There is nothing more evocative than a place where time seems to stand still, where the sun can shine with kindness or beat down its strong, harsh rays, where rain refreshes hot sidewalks or floods them with melancholy, where sunsets glow red with passion and dawn stains the Mediterranean sky blue.
No wonder our country has inspired international authors throughout the ages. Take a look at just a few of the most interesting ones.
Perhaps the most famous international writer in love with Spain has been Hemingway. As you probably know he was a journalist during the bloody Spanish Civil War. For Whom Bell Tolls was a work inspired by the conflict. But perhaps among his best-known works were those devoted to Pamplona The Sun Also Rises, for example, one of his most beloved novels, put the festival of San Fermín on the map.
Fascination with Spain’s landscapes and people was nothing new even in Hemingway’s time. In fact, international authors throughout the ages but especially during the Romantic Era, felt the call of an exotic, mysterious and unknown Spain. Lord Byron himself passed through Andalusia and although he was only there for three days, he had time to woo a young lady (who gave him a lock of her hair), taste the wines of Jerez and, of course, be inspired to write “The Girl of Cadiz.”
You could say Byron was the ace of hearts, and following this game three other aces in the romantic deck follow close behind. Let’s take a little look at George Sand, Prosper Mérimée and Washington Irving. The famous French author, Sand, along with his beloved Chopin are remembered in the Balearic Islands thanks to his travel journal, A Winter in Majorca. Mérimée is famous for having given shape to the passionate, strong, fatal woman archetype in Carmen; and Washington Irving left behind the darkness of Sleepy Hollow to travel to Granada and tell us the wonderful Tales of the Alhambra.
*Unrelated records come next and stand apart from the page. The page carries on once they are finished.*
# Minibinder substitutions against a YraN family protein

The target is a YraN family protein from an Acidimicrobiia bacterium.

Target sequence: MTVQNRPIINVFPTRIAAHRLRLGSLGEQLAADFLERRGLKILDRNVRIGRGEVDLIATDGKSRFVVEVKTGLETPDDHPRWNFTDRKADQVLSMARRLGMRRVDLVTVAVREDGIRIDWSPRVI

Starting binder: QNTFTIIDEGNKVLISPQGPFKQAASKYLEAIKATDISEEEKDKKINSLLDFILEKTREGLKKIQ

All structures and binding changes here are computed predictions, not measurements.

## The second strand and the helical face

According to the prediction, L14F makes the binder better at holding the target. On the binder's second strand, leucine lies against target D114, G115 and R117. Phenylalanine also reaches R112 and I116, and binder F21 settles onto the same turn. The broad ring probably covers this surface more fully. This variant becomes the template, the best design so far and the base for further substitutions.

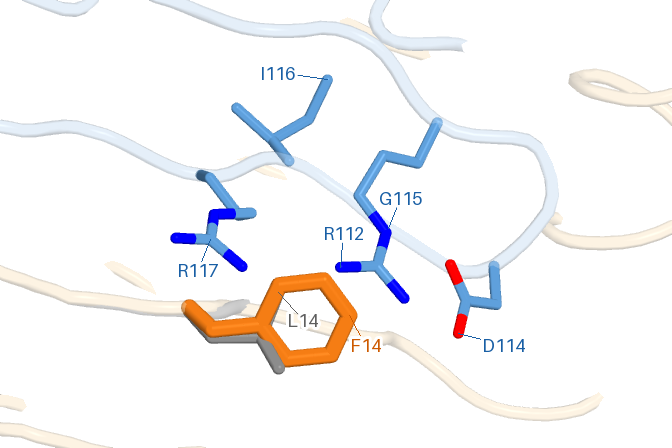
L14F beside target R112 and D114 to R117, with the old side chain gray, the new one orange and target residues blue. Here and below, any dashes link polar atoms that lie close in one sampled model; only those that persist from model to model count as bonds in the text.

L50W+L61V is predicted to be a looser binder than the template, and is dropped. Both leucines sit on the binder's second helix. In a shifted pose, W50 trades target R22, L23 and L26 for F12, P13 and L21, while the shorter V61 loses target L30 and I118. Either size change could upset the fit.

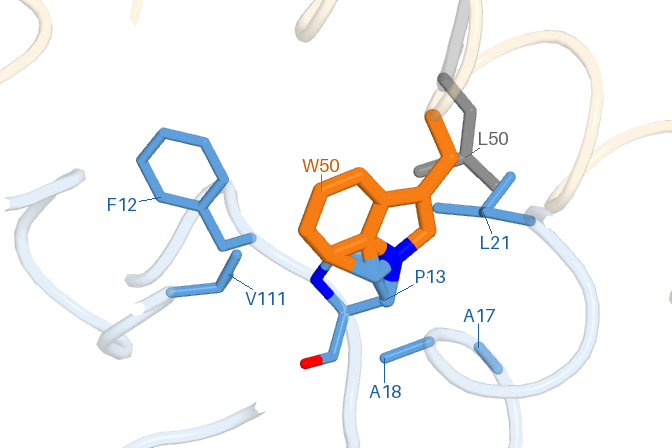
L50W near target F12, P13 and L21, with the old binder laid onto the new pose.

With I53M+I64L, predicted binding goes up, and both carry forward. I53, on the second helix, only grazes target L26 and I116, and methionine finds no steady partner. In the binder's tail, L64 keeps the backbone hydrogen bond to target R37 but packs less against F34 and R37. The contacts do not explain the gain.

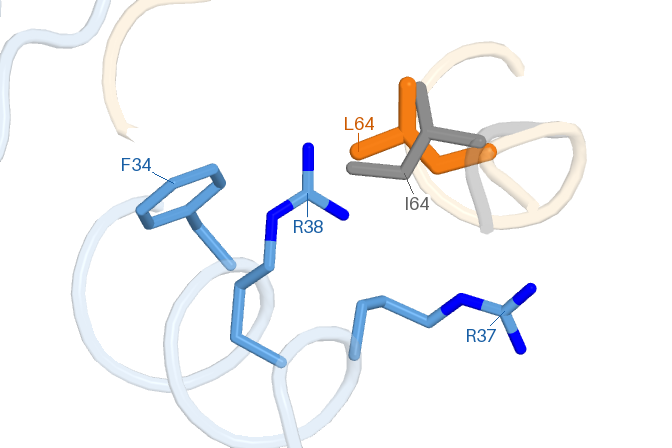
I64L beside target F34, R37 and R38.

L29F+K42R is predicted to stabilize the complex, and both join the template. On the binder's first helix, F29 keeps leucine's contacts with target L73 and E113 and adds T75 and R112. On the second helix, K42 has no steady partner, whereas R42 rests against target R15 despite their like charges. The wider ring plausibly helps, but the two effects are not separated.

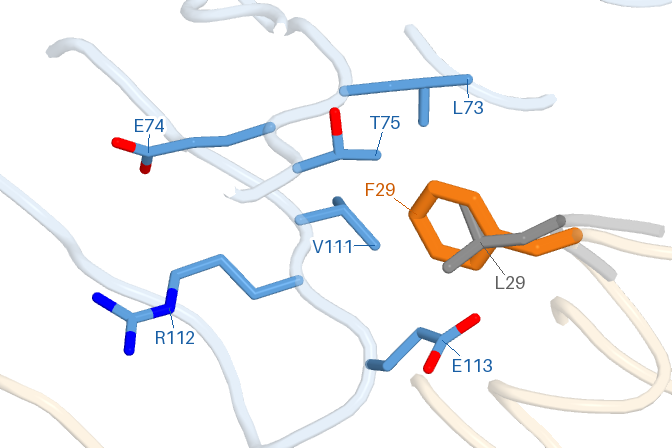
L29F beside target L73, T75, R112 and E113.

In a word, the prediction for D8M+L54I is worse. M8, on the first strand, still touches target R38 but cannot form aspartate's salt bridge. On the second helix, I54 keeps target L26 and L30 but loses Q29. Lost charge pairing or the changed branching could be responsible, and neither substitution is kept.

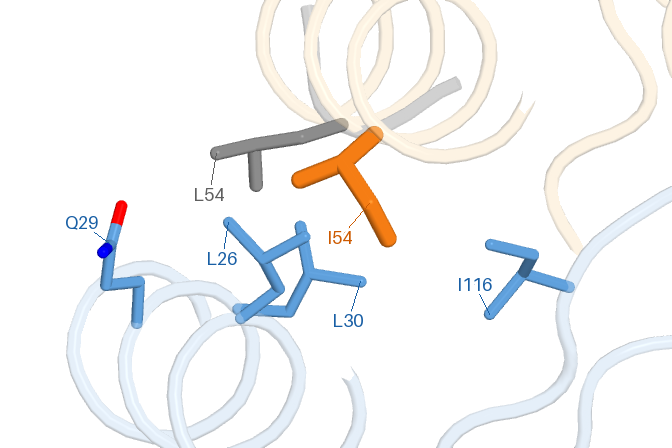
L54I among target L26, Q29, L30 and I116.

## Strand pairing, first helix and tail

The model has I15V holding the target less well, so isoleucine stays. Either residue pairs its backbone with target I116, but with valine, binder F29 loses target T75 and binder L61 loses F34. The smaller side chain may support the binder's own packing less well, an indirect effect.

Andalusia enchanted many authors… even saving the life and work of some. The Austrian poet Rainer Maria Rilke traveled to Ronda. He felt its greatness and beauty deep in his soul and was left frustrated when he couldn’t translate its wonder into words. It got to the point where he tried to commit suicide; but the spirit of the city called him back and without leaving his room he composed his famous Spanish Trilogy.
The same type of internal sadness and tragedy also inspired Virginia Woolf. Although she never set foot in Spain, she felt deeply moved by the events of the Spanish Civil War, and especially by the loss of a nephew who participated in that dark time in our history as an ambulance driver.
We’ve now talked about English, American, French and Austrian authors. But Spain has also called out to authors from countries which share its language! The famous Mario Vargas Llosa was named Marquis by the Crown in Spain and Gabriel García Márquez would find his second home in Barcelona.
We could write page upon page about authors inspired by Spain, but we thought we’d keep it short and sweet this time. However, and by way of curiosity, we thought we’d quote one more case we love: the case of Robert Wilson, a Scottish author of noir fiction whose most iconic character is a policeman from Seville! His name is Javier Falcón, and although we can imagine him starring in typical or even cliché stories, he is a pretty classic detective, a sort of Spanish, authentic and modern day Sam Spade.
With all the magic of Spain in mind, we say to all you aspiring writers out there… why not come to Spain and get inspired?